### Work item
Copy out nothing but the lines from the one holding "Result: This mutant" through the end of the entries below, exactly as written and without the pictures.

### Data extract
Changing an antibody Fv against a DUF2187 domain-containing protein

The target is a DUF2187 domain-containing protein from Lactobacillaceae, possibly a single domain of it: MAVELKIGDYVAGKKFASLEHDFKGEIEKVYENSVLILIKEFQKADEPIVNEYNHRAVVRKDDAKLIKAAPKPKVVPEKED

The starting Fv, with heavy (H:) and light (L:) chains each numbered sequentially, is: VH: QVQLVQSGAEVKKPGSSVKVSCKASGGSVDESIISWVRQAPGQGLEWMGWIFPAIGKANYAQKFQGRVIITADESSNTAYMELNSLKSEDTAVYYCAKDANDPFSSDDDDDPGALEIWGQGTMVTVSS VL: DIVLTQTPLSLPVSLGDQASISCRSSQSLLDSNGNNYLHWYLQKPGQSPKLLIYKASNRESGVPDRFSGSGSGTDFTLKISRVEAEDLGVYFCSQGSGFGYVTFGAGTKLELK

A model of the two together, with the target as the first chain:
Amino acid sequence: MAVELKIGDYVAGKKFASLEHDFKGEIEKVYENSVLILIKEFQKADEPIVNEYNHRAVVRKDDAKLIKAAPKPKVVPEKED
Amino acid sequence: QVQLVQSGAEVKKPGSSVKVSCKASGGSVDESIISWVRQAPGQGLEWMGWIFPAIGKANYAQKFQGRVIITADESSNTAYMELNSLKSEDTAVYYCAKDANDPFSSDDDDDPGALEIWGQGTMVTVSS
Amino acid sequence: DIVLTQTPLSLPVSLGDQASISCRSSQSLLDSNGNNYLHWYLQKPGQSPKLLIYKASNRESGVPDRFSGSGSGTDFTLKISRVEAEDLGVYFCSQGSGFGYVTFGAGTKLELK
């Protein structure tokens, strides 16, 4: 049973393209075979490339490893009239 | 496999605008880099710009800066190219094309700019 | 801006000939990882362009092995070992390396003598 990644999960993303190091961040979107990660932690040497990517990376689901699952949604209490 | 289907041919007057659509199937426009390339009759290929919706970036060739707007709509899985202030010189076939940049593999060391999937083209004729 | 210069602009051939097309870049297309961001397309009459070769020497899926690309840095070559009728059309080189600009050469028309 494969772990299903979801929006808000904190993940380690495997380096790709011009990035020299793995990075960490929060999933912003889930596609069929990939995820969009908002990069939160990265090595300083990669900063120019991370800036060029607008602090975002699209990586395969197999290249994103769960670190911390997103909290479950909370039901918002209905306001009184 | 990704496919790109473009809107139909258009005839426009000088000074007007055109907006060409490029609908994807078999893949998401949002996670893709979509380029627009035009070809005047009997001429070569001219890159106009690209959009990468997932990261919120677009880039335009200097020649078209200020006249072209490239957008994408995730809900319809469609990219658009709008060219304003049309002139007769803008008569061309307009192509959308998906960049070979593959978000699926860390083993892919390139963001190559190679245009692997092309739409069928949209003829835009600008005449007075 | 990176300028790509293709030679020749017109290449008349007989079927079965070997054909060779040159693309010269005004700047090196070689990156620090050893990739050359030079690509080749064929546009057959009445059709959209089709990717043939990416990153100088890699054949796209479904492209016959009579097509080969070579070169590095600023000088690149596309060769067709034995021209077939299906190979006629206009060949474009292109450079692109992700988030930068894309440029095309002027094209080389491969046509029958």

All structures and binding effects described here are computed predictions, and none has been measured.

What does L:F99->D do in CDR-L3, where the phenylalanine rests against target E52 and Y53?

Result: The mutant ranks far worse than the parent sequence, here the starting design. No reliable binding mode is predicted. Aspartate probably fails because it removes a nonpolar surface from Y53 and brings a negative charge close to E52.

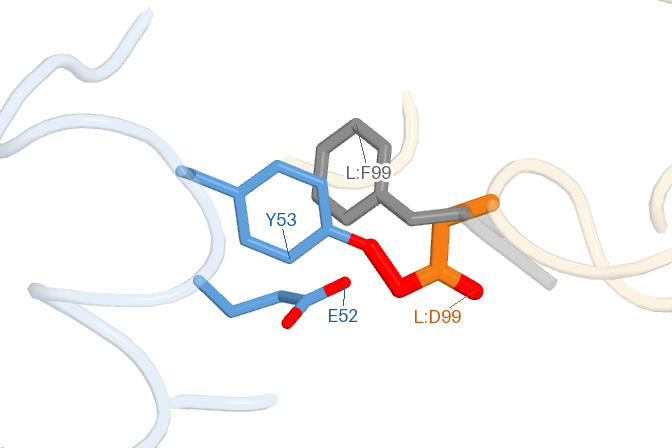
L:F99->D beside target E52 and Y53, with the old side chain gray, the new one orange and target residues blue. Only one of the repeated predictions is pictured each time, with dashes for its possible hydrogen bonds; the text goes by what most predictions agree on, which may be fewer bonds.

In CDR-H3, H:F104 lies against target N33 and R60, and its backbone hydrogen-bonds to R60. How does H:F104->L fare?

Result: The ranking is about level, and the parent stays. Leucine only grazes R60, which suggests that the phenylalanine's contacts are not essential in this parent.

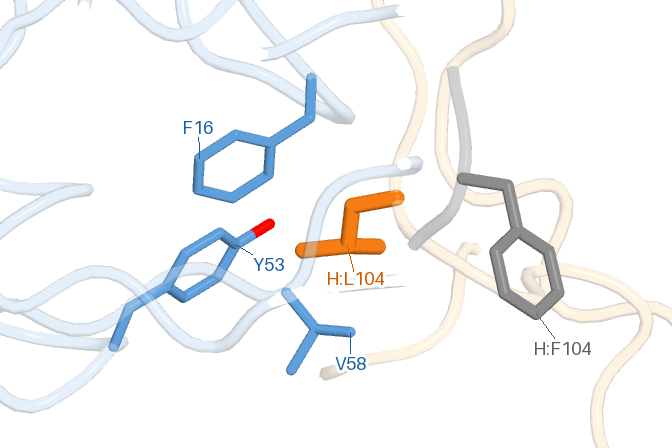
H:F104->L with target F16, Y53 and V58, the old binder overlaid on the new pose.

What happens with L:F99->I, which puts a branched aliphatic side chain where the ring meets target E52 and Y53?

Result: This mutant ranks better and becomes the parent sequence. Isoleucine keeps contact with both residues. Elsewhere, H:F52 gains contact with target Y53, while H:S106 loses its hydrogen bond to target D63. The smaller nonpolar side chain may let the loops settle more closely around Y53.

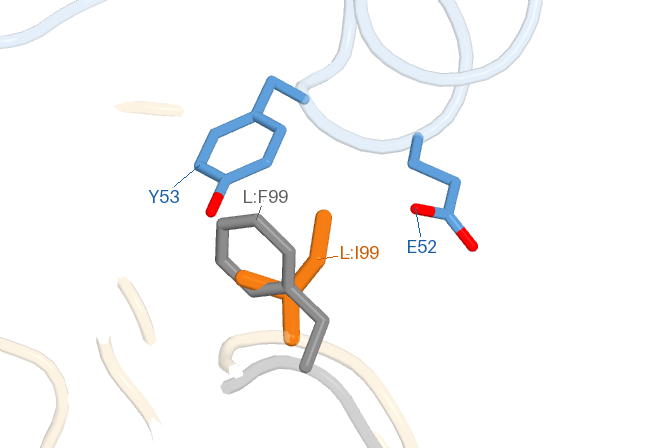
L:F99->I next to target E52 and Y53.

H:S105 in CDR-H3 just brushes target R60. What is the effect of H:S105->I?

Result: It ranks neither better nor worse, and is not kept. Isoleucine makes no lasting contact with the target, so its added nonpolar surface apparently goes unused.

### Result below
Result: This mutant ranks better and becomes the parent sequence. Isoleucine keeps contact with both residues. Elsewhere, H:F52 gains contact with target Y53, while H:S106 loses its hydrogen bond to target D63. The smaller nonpolar side chain may let the loops settle more closely around Y53.

L:F99->I next to target E52 and Y53.

H:S105 in CDR-H3 just brushes target R60. What is the effect of H:S105->I?

Result: It ranks neither better nor worse, and is not kept. Isoleucine makes no lasting contact with the target, so its added nonpolar surface apparently goes unused.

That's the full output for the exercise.